Friday, 30 August 2013

How to be a Writer

For some time, I've been thinking about doing a "writing tips" post. Sadly, I don't actually have any writing tips, other than "avoid adverbs," advice I've clearly failed to follow in this opening paragraph (count 'em!)

Oh, and some guy I met in a bar once told me never to use the word."that".

So that's the end of that...aargh!

However, although I don't feel confident sharing tips about the writing process itself, I do feel I know a little bit about being a writer.

So here are my "how to be a writer" tips:

1) Write. Thinking about being a writer won't make you one. Dreaming of being a writer won't make you one. Talking about being a writer (even when very drunk) won't make you one. Blogging or tweeting won't work either. Only writing will make you a writer.

2) Be patient. Be patient with yourself--you won't be a writer in a few months, or even a few years. And unless you are very, very very lucky, you'll need to be patient with the publishing process. It may take a long time to find an agent or a publisher for your work. In fact, every aspect of being a writer requires patience--from waiting for feedback, to getting a response to a query or submission. Even the time between signing a book deal and seeing your book in print takes ages. So whatever you're waiting for (and there's always something!) use your time well.

3) Persevere. I once read that patience is the active form of patience, and I like that definition. It means never stopping, never giving up, moving forward even though you have no idea if you will ever reach your destination..

4) Be nice to yourself. I was going to say "be confident" but that's not always possible. Most artistic types lack faith in their abilities. But you can be nice to yourself by taking your work seriously, and by fighting the urge to self-critique when that's really the job of others. I say this as someone who once almost talked an editor out of publishing one of my short stories (yes, it's true), and whose acting teacher once said, "Jane, instead of telling us how crap your scene is going to be, why don't you just do the scene and let us tell you how crap it was."

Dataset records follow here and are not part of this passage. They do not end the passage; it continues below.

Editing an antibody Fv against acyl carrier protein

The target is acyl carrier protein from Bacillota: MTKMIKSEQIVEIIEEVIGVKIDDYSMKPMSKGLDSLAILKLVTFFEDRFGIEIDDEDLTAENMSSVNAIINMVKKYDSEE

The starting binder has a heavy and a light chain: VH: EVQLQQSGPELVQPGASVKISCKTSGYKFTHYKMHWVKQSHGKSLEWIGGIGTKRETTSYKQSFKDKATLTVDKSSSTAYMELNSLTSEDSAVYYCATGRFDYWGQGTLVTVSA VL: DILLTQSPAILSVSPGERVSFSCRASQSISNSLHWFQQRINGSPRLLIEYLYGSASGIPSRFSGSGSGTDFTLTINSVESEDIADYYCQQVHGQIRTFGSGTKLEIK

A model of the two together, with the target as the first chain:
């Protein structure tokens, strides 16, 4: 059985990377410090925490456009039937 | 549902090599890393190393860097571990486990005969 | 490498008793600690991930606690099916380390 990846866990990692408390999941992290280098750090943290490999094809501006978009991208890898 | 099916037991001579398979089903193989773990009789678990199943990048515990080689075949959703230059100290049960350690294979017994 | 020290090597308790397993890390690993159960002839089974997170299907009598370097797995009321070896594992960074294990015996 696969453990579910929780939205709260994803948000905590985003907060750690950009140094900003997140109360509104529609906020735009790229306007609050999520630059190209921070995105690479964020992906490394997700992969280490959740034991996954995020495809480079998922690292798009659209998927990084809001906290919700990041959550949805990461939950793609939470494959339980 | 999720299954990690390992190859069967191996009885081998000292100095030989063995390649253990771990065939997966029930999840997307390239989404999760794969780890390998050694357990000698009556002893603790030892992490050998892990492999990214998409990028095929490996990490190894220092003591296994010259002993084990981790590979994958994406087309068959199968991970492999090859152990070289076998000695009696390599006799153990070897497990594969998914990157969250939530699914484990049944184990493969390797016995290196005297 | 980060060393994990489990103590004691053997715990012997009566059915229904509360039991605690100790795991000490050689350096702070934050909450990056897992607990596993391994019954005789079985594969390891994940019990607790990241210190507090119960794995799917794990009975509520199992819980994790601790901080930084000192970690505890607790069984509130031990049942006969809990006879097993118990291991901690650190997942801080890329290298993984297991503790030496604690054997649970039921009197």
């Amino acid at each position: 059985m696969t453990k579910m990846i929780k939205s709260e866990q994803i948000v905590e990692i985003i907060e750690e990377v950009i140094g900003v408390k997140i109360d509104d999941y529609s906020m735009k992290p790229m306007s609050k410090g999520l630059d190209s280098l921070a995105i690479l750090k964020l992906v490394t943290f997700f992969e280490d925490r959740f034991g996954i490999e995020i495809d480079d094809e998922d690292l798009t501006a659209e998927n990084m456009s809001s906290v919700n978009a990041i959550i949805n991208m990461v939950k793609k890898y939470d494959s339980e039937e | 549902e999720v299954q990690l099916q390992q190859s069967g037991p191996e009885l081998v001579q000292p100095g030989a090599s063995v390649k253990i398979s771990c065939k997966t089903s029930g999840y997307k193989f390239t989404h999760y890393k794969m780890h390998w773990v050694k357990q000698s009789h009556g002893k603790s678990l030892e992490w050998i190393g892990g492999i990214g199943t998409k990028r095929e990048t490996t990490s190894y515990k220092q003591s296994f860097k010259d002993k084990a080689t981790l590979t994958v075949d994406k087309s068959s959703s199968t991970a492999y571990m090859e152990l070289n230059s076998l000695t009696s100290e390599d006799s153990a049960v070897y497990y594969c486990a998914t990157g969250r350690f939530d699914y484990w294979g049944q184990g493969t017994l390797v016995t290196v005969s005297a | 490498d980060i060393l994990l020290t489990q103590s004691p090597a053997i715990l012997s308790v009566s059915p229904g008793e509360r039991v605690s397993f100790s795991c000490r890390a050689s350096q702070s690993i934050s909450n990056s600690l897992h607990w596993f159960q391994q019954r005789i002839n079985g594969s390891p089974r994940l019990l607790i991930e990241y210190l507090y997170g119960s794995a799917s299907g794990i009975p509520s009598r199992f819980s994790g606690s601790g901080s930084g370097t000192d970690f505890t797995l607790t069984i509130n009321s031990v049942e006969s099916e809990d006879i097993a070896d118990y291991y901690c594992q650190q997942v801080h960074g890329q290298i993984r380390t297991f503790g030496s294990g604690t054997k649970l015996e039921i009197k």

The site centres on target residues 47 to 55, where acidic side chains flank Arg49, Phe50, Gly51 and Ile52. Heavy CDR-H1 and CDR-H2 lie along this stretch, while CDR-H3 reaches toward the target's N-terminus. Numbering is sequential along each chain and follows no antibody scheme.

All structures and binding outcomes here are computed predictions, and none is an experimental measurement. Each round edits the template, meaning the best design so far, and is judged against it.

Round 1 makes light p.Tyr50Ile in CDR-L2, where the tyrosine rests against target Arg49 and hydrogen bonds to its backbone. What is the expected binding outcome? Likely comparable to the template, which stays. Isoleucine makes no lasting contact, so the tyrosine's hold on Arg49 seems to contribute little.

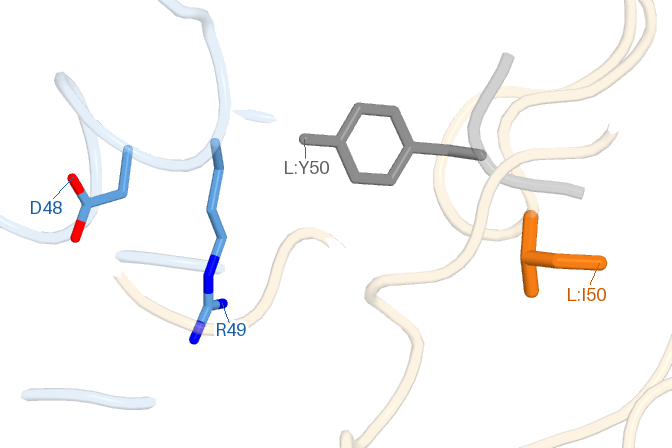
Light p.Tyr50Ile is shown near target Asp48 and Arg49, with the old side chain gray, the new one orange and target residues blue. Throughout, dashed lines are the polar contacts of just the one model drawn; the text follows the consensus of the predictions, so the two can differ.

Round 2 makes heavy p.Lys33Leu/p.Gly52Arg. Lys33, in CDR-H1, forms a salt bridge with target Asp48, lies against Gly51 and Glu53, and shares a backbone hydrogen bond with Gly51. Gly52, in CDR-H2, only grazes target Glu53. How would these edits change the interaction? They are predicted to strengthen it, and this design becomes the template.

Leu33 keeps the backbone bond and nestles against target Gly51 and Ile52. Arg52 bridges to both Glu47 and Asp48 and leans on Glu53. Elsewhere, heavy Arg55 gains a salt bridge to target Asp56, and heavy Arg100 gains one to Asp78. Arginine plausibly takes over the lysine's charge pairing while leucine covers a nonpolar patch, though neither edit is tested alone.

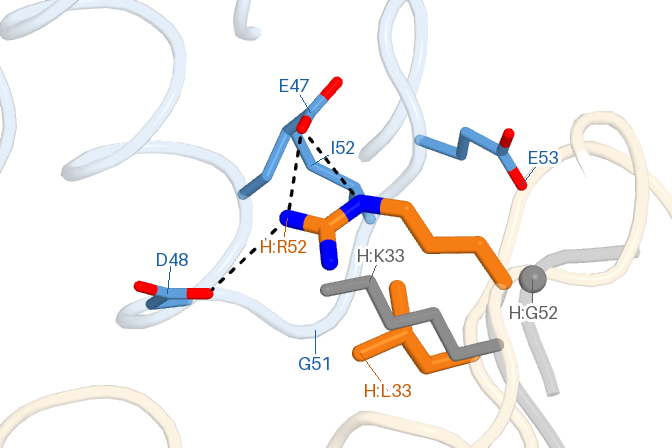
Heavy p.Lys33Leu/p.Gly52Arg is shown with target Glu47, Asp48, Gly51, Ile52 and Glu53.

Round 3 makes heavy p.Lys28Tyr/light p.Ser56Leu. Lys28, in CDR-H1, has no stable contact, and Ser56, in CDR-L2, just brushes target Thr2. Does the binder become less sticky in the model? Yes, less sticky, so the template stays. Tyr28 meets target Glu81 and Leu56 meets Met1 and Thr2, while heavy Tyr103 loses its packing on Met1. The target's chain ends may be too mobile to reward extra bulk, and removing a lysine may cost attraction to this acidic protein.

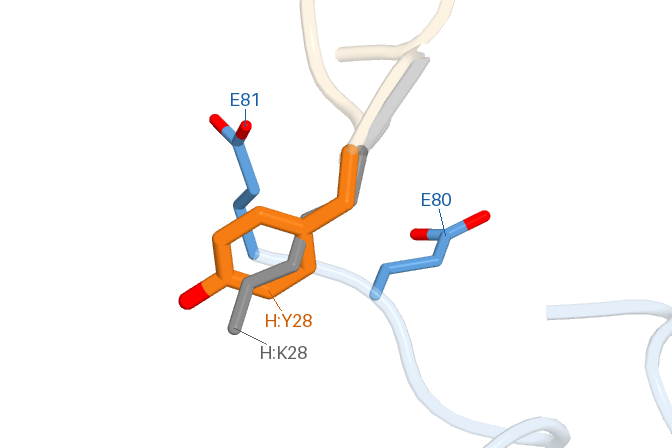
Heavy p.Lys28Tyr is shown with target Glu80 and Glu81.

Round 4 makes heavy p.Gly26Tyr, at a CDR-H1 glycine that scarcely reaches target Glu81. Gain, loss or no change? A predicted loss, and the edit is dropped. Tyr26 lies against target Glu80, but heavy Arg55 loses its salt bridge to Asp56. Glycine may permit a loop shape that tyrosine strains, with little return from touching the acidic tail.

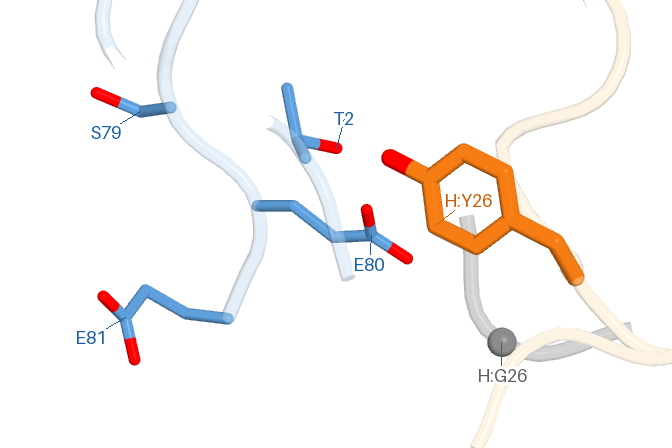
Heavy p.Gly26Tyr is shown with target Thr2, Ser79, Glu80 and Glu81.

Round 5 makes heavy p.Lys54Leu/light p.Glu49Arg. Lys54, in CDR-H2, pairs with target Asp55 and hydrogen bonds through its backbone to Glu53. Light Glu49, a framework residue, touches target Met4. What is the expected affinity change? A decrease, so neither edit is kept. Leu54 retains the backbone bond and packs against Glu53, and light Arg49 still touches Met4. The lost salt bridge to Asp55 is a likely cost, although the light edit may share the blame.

5) Be nice to others, especially other writers. To be a writer, you really do need the support of colleagues who are in the same game, regardless of where you or they are on the "writing journey." I've never met any writers who've been unkind or unsupportive to me, and I don't expect to meet any. But, just in case any of you are thinking about becoming a condescending jerk or an arrogant git, I must advise against it.

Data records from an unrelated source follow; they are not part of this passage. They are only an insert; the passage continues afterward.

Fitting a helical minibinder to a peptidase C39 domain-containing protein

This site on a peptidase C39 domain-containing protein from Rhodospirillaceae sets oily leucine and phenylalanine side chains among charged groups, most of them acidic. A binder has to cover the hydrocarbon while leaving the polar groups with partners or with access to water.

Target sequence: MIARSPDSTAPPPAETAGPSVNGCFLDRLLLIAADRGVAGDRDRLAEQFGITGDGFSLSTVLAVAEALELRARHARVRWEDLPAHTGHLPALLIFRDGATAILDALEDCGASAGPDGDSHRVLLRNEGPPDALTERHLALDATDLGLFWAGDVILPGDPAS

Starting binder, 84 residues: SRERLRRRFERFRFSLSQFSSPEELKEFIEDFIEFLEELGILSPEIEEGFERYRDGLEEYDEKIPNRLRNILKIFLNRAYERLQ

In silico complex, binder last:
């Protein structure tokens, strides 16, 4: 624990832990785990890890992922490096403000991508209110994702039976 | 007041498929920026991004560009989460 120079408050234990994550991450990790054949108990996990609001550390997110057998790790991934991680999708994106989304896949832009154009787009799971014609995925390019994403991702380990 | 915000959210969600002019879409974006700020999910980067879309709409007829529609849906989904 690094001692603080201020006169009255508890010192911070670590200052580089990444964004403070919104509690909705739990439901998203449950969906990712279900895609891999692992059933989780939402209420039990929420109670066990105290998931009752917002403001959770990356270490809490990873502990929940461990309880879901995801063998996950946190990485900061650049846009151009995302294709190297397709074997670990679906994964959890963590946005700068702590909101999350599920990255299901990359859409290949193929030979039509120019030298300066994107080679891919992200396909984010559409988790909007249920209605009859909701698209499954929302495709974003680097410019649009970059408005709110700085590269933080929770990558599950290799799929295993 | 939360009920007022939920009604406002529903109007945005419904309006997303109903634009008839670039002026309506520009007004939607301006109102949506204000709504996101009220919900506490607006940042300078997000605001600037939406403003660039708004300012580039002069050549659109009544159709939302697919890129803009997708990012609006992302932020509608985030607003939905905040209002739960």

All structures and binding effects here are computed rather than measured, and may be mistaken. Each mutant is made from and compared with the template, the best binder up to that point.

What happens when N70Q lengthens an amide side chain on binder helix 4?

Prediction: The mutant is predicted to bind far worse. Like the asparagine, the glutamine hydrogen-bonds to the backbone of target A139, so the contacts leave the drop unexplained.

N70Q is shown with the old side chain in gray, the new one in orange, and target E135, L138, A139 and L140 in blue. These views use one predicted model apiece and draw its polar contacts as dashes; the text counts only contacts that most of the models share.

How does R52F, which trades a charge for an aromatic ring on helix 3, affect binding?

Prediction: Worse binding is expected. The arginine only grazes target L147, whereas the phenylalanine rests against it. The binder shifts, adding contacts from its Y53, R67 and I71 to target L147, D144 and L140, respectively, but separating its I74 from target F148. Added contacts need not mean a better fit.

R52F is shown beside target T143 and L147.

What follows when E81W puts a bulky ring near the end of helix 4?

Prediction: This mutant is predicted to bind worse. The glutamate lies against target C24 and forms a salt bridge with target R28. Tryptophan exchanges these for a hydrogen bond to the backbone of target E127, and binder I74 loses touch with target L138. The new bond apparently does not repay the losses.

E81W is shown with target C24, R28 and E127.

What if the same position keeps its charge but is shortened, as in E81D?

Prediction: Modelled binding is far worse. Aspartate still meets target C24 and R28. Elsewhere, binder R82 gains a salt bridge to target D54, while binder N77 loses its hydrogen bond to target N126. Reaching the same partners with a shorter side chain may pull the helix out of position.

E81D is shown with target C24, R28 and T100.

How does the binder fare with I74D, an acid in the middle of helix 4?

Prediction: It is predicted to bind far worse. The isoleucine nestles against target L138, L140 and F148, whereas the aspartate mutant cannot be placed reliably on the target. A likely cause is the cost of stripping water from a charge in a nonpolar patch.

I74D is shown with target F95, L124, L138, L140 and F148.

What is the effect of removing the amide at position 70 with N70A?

6) Grow a thick skin. One of the benefits of being a writer is that, unlike actors or other performers, you get to fail in the privacy of your own home. The sting of rejection is felt at home, too, and nobody has to hear your pathetic sobs other than family members or close friends.

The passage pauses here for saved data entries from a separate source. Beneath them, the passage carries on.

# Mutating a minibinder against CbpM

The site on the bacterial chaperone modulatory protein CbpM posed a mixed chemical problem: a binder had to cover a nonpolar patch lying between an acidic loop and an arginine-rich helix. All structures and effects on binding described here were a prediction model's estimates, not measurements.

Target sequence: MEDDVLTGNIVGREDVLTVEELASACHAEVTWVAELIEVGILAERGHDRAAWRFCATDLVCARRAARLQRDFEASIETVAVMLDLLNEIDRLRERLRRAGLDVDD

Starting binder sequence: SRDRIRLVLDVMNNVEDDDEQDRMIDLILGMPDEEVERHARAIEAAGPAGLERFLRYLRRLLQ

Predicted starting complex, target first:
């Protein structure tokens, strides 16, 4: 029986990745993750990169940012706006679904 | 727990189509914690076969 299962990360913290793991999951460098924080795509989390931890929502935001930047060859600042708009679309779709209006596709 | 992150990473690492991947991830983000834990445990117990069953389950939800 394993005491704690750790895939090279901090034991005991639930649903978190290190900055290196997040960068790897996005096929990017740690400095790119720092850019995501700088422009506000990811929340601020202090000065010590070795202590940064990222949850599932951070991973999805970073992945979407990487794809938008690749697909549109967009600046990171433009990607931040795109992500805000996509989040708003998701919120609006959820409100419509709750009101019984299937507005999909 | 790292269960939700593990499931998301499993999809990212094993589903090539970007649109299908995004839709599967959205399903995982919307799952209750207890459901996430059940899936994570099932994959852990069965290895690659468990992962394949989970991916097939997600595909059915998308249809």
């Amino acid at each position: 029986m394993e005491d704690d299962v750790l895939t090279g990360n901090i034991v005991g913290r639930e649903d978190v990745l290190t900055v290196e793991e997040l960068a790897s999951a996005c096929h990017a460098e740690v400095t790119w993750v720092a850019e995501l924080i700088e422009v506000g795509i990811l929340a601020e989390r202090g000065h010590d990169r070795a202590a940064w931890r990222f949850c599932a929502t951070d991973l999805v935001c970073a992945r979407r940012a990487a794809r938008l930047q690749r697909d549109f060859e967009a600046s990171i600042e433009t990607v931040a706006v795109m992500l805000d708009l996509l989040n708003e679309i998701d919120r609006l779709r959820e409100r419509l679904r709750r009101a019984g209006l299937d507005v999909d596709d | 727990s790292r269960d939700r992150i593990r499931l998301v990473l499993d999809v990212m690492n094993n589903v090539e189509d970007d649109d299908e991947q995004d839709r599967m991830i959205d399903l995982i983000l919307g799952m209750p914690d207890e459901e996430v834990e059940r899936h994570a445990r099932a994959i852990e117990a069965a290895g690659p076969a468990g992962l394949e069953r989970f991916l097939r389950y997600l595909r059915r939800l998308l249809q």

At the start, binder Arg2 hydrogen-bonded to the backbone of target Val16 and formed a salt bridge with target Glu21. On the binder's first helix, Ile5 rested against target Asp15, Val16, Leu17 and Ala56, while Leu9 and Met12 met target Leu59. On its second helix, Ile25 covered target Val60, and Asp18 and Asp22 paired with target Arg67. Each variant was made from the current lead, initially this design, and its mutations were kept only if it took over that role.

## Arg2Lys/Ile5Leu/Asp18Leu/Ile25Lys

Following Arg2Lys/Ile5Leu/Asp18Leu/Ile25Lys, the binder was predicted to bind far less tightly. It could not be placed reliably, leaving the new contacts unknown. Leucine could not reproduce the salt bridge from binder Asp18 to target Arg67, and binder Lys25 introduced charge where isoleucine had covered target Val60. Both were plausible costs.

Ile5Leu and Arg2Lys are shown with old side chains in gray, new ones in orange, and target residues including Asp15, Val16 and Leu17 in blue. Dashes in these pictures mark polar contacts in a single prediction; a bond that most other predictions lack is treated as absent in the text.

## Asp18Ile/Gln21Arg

 However, this doesn't change the fact that rejection hurts, and that other distressing setbacks and disappointments can (and will)  occur in the life of a writer. So, leather up your hide and/or buy some strong armour. You will need it.

7) Rejoice in the many positives, whether that's breaking out the bubbly after getting a book deal, or eating some delicious cake after reaching a word count. Taking pleasure at the success of other writers also helps, even if through gritted teeth!

8) Learn to smile and/or chuckle amiably when people say, "So, are you going to be the next JK Rowling?"  

And finally...

9) Never, ever ask another writer about their current work in progress. It will always be the same as what you're working on, only much, much better.


  1. And never compromise your professional integrity whatever or whoever slings at you. Writing is about truth and nothing less will do.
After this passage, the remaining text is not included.